Joe Victim: A Thriller

“Were there any new faces tonight, anybody suspicious?” Schroder asks.

Raphael puts his hand to his chin and crosses his forefinger over his lips, then slowly taps the finger up and down. All he can think about is the woman in the car. “Suspicious? In what way?”

“Somebody who didn’t belong,” Schroder says.

He shakes his head, the finger remaining in place. “No, nobody,” he says. “I mean, there were new people here, there often is and always will be as long as people keep getting murdered. As for somebody suspicious, no, nothing. Nobody who didn’t belong.”

“You sure?” Schroder asks.

“It’s not like somebody came in here covered in blood and waving a knife,” he says. “Most people when they come, they don’t speak. It’s almost like an AA meeting. People are nervous. They don’t know what to expect. They want to hear other people’s pain before sharing their own. It takes them a few weeks to open up. We’re doing good work here. We’re helping people.”
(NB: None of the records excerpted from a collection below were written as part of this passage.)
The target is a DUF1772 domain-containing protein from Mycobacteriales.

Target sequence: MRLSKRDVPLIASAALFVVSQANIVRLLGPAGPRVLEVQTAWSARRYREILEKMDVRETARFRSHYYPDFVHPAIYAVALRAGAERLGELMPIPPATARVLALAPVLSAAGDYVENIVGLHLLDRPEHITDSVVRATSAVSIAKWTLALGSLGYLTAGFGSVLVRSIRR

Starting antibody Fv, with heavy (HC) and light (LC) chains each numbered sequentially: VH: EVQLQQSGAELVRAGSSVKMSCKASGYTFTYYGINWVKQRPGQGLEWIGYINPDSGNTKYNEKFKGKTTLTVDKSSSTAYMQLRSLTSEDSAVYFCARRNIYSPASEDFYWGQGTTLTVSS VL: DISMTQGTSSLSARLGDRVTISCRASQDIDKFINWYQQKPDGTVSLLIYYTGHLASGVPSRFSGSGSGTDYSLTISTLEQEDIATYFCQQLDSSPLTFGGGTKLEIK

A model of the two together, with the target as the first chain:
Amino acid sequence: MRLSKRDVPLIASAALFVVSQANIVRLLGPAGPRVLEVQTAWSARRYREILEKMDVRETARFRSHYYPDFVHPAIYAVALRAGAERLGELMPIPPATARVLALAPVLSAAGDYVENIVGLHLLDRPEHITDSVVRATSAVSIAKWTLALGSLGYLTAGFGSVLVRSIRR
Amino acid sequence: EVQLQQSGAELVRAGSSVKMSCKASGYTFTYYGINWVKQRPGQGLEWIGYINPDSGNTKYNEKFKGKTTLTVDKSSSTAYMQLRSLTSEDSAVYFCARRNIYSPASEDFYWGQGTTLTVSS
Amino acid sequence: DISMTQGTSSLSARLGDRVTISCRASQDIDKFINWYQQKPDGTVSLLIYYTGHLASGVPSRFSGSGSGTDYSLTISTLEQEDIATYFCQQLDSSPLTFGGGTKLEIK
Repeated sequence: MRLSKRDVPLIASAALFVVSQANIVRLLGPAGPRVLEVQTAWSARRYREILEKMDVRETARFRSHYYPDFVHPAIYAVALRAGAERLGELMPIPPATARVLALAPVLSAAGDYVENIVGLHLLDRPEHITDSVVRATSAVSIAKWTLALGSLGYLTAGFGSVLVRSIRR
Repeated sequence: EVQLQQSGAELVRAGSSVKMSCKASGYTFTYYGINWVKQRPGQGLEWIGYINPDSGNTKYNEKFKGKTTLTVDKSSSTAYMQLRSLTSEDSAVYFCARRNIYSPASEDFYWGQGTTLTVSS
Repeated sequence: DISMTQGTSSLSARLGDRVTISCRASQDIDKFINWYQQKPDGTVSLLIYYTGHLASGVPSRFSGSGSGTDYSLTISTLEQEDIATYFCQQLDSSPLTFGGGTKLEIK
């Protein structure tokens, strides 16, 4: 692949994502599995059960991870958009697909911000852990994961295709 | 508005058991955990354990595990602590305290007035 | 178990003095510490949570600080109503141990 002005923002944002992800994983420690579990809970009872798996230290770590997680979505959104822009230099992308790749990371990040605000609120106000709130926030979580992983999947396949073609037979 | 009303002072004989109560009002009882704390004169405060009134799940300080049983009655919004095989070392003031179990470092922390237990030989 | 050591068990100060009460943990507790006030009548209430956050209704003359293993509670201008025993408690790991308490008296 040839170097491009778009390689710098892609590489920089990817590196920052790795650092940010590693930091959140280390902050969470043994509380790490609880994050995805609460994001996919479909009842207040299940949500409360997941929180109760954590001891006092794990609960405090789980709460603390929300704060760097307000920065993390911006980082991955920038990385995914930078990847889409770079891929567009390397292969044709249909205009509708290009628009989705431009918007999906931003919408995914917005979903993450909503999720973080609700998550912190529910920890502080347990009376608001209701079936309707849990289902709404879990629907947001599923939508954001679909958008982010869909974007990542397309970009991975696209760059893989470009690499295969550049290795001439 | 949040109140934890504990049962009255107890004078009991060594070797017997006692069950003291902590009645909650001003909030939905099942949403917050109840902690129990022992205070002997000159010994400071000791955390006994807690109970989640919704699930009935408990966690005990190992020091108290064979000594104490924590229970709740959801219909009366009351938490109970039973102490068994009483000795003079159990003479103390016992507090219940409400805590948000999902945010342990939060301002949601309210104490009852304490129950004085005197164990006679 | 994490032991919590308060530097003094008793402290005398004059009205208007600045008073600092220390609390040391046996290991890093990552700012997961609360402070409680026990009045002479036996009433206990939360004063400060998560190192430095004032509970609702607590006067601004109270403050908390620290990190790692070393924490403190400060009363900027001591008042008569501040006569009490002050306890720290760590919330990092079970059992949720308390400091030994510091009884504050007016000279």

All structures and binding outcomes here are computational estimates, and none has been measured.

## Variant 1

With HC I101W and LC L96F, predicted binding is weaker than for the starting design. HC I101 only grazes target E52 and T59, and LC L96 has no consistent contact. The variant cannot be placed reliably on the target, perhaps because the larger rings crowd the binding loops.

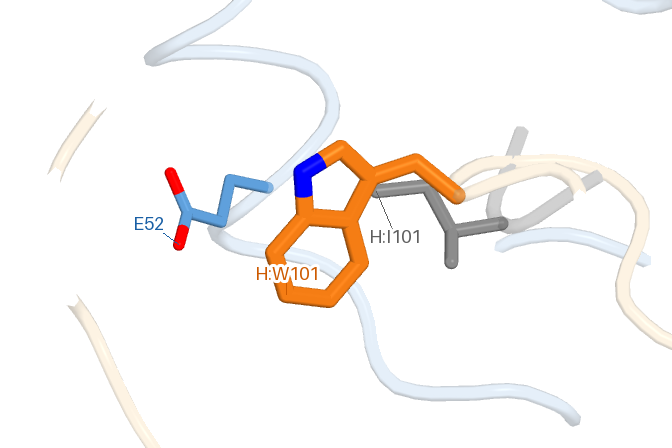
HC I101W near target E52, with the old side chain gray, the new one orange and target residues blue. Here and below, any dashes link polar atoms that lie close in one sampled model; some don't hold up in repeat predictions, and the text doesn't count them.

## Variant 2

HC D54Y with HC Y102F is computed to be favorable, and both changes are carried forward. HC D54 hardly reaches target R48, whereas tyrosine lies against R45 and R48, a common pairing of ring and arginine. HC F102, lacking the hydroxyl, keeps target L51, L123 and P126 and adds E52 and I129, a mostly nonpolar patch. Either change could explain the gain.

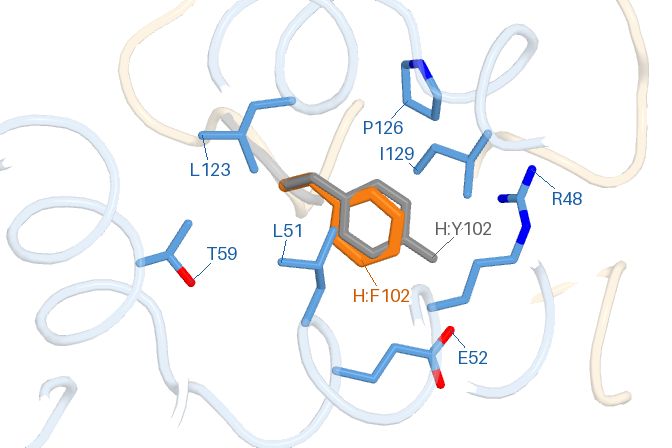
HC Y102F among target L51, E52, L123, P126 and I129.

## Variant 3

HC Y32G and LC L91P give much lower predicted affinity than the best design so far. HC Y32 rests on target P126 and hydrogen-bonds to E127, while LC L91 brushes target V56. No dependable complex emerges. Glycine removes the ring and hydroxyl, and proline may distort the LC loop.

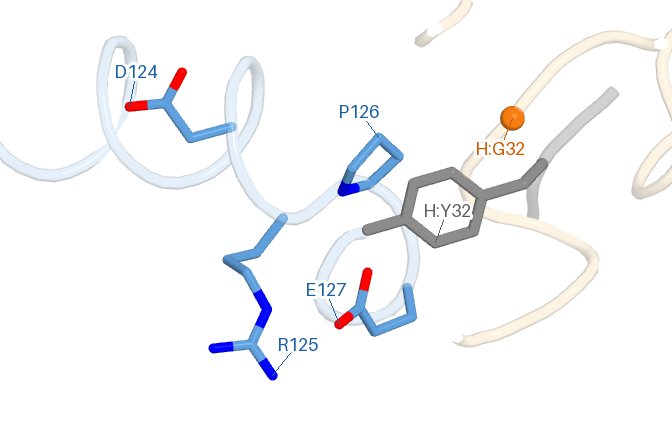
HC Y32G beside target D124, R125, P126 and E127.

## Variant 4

“What about a woman?” Kent asks. “Were there any women tonight who stood out?”

“A woman?” he asks, and he has to make a conscious effort not to look back at the car. “Why? Was it a woman who killed Tristan Walker?”
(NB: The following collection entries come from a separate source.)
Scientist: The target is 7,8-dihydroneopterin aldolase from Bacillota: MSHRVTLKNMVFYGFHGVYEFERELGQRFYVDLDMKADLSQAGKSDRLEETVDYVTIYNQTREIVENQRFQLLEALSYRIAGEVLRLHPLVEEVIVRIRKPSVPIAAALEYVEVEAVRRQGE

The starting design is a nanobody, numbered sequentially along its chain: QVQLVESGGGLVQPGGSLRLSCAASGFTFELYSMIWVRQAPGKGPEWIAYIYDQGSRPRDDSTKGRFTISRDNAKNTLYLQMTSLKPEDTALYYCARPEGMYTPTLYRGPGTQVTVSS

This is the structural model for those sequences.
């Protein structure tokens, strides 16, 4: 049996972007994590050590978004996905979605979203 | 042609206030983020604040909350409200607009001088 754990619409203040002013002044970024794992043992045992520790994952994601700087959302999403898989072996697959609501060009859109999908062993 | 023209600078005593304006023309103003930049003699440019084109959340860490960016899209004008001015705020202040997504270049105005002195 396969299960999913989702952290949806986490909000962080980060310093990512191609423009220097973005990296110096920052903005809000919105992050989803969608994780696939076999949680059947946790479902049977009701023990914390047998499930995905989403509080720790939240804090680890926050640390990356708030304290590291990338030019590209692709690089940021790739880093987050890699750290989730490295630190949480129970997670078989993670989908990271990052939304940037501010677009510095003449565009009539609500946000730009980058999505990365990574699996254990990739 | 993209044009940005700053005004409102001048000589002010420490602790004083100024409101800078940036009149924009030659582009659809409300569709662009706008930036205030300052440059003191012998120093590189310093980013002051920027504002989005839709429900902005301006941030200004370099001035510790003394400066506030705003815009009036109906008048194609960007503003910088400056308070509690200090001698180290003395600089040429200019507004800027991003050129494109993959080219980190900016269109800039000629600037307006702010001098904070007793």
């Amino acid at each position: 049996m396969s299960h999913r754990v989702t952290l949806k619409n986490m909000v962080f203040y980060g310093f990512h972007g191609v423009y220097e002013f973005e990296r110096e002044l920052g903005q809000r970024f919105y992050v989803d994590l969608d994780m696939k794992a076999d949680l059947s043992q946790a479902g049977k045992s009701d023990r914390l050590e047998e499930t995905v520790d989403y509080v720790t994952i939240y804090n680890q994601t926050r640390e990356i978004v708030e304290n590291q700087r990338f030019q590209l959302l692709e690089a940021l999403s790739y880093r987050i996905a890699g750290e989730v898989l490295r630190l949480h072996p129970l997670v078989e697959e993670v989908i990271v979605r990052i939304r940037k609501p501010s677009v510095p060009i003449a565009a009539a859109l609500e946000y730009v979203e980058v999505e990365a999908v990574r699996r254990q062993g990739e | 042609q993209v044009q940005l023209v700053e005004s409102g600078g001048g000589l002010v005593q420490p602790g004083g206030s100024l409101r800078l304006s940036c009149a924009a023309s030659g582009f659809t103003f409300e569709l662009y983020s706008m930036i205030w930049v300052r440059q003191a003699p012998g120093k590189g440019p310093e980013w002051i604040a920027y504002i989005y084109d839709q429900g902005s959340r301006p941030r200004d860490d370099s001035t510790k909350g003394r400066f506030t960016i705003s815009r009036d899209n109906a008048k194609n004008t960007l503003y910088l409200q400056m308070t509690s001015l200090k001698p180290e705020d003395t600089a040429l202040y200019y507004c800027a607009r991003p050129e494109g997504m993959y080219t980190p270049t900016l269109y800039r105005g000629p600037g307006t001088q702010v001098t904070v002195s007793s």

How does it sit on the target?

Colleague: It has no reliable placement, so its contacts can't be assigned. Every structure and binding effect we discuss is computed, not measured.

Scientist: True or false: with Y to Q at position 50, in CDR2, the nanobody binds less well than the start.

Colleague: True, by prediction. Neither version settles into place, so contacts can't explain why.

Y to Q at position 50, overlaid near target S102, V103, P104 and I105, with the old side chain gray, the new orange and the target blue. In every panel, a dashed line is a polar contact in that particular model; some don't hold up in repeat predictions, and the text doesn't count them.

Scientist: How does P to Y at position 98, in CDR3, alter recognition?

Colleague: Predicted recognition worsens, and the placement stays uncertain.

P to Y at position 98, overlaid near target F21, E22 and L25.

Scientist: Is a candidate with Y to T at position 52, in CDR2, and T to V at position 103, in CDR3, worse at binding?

“Nobody is saying that,” Kent says, “but there’s a woman we’re hoping to question. A blond woman,” she adds.

A blond woman. The woman in the car has black hair. Even so, the woman in the car wants to kill Joe. Why would a woman who wants to kill Joe also want to kill Tristan Walker? He thinks about the others who came along. There were blond women there, there always are, but there are . . . what? Fifty thousand blond women in the city?
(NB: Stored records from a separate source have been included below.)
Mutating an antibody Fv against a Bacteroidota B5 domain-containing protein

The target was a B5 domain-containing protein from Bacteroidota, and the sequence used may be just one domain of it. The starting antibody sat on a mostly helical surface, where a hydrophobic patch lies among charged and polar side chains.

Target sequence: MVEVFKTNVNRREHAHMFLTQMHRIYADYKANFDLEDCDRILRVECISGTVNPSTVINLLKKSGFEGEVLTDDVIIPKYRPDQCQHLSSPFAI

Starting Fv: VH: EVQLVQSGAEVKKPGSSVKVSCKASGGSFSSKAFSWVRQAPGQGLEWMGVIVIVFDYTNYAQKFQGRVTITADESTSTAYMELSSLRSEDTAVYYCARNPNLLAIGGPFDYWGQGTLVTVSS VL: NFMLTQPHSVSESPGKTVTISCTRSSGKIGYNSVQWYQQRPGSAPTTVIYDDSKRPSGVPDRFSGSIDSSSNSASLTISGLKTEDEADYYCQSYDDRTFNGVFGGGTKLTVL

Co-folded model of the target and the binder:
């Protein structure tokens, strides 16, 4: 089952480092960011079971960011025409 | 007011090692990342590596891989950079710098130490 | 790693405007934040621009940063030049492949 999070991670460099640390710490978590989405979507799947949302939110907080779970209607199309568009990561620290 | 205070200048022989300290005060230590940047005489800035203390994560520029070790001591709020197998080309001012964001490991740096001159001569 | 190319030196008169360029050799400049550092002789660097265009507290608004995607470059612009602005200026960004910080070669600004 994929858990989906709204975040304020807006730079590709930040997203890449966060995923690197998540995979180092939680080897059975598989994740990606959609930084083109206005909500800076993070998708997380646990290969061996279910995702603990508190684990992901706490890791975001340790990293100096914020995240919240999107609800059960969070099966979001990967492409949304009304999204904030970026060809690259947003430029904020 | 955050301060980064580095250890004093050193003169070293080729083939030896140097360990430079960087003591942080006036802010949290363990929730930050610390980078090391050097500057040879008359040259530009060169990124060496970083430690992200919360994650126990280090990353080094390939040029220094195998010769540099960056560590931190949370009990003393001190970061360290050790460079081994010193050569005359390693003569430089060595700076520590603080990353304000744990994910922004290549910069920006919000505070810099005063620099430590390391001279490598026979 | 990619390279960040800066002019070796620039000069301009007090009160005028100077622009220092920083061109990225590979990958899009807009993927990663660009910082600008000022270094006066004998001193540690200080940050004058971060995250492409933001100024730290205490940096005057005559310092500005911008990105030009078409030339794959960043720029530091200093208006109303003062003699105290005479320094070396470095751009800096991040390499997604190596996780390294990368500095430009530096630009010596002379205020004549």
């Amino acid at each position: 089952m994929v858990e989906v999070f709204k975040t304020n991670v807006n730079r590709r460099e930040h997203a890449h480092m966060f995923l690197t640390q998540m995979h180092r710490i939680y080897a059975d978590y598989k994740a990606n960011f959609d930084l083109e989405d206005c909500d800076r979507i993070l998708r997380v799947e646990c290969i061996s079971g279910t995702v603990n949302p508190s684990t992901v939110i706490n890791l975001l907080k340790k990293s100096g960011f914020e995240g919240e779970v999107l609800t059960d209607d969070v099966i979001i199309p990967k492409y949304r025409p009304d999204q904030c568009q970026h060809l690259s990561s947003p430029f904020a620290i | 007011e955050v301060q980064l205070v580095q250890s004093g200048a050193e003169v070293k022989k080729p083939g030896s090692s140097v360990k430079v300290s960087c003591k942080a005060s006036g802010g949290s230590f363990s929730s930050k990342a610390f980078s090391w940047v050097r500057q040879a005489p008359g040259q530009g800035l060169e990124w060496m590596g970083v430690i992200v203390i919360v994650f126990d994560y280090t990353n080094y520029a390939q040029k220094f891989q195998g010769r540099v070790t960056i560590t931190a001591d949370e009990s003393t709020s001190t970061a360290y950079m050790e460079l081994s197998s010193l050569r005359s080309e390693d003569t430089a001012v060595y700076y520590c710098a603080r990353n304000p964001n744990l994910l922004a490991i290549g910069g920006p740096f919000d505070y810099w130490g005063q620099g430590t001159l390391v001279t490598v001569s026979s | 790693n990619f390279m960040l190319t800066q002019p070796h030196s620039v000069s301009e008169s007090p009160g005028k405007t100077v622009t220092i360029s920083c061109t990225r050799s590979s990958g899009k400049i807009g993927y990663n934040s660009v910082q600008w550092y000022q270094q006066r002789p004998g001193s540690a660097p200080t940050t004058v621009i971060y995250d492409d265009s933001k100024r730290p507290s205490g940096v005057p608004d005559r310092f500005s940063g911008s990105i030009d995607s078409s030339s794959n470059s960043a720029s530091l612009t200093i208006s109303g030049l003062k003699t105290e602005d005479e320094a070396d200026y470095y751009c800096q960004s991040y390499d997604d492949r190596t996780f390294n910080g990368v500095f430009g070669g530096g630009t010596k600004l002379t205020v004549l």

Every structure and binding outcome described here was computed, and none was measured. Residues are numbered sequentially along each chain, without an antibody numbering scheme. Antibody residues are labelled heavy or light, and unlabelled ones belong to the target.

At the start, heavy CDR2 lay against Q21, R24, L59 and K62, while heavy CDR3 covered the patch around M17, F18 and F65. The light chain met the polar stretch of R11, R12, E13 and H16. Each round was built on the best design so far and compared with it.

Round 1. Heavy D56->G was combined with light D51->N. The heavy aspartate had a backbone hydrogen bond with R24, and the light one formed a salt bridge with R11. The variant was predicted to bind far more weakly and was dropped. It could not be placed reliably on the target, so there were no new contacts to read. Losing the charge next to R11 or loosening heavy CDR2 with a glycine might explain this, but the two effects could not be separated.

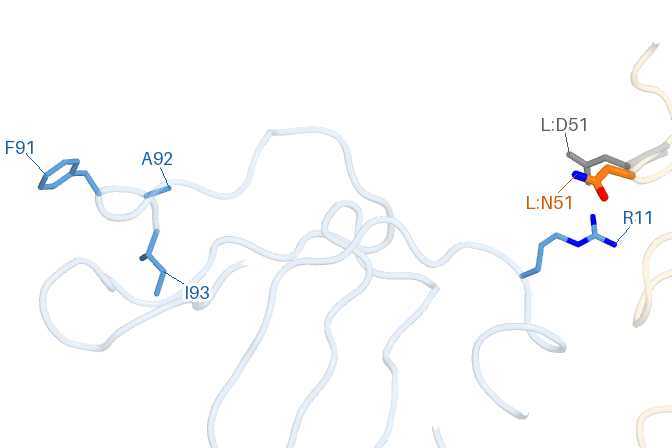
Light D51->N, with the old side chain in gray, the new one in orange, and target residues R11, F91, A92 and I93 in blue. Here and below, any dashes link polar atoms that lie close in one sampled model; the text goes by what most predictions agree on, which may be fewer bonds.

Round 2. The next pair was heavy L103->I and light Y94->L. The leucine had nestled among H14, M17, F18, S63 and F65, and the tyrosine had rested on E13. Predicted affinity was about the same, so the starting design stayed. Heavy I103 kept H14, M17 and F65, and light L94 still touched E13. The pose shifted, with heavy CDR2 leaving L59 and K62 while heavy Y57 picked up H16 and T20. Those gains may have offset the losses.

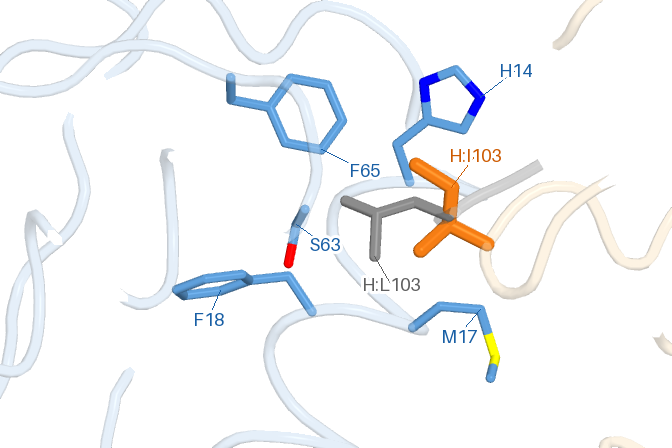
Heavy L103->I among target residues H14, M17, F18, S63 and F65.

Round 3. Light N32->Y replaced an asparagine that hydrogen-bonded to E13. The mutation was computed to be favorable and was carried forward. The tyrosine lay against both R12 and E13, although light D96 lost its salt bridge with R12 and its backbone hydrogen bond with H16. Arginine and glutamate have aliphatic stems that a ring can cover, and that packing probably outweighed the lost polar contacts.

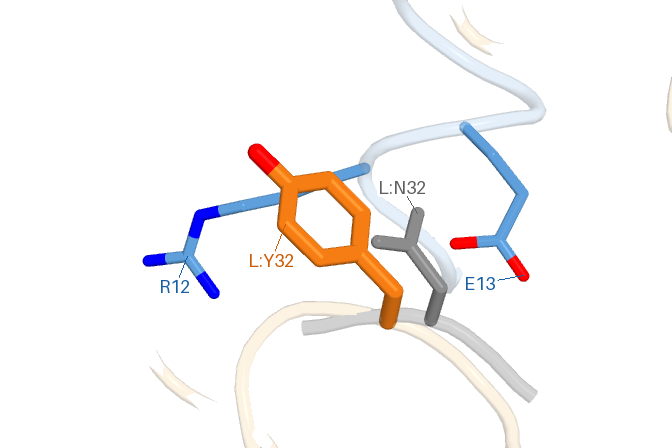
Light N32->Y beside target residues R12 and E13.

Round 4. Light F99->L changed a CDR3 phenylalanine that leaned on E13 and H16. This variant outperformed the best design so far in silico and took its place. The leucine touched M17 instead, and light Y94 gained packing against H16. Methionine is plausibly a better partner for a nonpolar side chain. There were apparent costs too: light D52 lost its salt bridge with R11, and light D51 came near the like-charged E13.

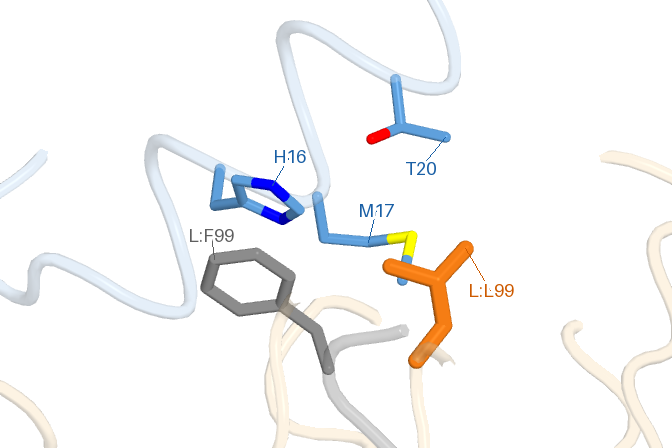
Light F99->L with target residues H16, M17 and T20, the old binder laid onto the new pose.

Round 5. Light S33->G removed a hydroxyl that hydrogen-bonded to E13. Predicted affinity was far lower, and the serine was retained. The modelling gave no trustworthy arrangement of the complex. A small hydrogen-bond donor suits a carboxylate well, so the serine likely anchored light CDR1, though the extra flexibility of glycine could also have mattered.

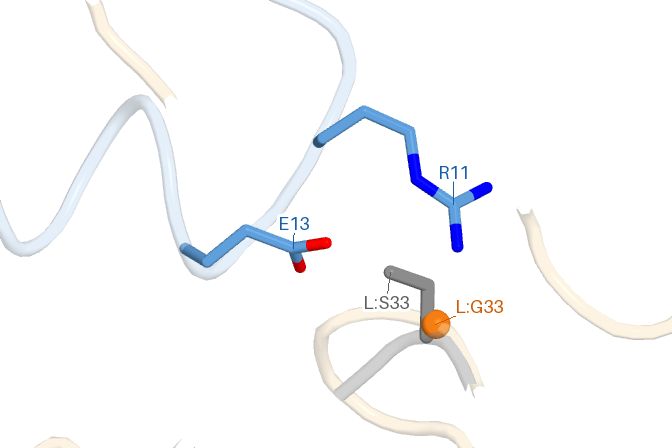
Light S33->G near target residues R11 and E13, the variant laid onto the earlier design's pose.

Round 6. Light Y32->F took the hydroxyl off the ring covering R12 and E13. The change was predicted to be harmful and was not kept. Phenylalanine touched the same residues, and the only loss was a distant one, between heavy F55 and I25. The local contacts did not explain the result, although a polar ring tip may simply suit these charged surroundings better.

“You have a name? Or any other features?”

“Just blond,” Kent says, glancing at Schroder first. “A woman wearing a blond wig.”

“That’s not a lot to go on,” Raphael says. “There were new faces here tonight, there always are, and we don’t have any kind of sign-in sheet. There were blond women here tonight, but nobody stood out.”

“How about you make us that list,” Kent says, “of the people you do know who came along.”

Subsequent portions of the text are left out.